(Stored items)
──────────

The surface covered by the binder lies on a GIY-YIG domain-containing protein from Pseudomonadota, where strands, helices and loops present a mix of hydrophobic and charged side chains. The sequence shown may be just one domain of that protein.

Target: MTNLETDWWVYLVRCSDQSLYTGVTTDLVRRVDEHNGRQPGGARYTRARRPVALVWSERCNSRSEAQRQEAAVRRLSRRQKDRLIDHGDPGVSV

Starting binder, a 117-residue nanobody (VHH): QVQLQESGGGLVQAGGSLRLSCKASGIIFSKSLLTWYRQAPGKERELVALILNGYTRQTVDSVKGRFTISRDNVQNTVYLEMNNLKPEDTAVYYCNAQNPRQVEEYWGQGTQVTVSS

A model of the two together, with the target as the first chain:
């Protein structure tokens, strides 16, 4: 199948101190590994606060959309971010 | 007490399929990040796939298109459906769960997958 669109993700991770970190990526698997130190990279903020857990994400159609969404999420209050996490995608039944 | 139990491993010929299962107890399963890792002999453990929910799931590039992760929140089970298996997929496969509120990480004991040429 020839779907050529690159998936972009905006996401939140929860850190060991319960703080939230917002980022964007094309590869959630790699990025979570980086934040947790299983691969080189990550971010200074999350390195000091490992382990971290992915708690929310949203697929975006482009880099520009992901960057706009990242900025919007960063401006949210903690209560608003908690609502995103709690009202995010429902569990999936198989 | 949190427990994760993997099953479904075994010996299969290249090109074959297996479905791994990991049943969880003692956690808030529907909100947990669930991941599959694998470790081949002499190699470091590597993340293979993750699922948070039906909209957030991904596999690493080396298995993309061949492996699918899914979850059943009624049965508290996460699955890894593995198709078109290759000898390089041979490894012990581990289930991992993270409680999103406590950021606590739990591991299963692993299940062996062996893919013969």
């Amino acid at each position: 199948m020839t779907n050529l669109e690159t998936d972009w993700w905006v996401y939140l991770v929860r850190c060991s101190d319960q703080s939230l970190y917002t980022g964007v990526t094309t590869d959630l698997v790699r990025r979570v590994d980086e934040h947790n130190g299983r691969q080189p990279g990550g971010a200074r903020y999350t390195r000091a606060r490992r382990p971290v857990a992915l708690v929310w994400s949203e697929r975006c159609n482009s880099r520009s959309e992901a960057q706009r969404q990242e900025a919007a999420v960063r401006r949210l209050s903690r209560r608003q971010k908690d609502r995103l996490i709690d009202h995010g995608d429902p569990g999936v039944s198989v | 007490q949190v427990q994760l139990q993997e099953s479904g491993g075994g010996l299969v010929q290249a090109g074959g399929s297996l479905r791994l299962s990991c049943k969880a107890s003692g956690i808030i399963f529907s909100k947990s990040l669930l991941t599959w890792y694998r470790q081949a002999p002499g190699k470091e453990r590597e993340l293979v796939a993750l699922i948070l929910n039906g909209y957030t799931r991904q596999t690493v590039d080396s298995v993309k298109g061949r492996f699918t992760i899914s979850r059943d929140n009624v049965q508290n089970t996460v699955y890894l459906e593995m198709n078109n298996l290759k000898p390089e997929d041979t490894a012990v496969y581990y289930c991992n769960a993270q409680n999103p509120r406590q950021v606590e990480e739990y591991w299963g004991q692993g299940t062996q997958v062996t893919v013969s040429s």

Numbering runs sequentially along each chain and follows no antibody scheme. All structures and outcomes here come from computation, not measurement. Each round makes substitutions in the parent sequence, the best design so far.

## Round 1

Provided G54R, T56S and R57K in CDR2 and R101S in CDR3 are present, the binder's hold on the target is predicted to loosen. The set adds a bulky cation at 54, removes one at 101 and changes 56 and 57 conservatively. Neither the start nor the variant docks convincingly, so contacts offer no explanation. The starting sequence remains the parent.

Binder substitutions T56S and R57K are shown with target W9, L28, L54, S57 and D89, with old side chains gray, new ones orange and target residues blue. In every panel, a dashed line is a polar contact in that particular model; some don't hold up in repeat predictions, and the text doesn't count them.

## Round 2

──────────

• _Exercise_
All lines above from the one with "Numbering runs sequentially" to the one with "Provided G54R, T56S", inclusive, should be copied exactly, and no other lines.

• _Response_
Numbering runs sequentially along each chain and follows no antibody scheme. All structures and outcomes here come from computation, not measurement. Each round makes substitutions in the parent sequence, the best design so far.

## Round 1

Provided G54R, T56S and R57K in CDR2 and R101S in CDR3 are present, the binder's hold on the target is predicted to loosen. The set adds a bulky cation at 54, removes one at 101 and changes 56 and 57 conservatively. Neither the start nor the variant docks convincingly, so contacts offer no explanation. The starting sequence remains the parent.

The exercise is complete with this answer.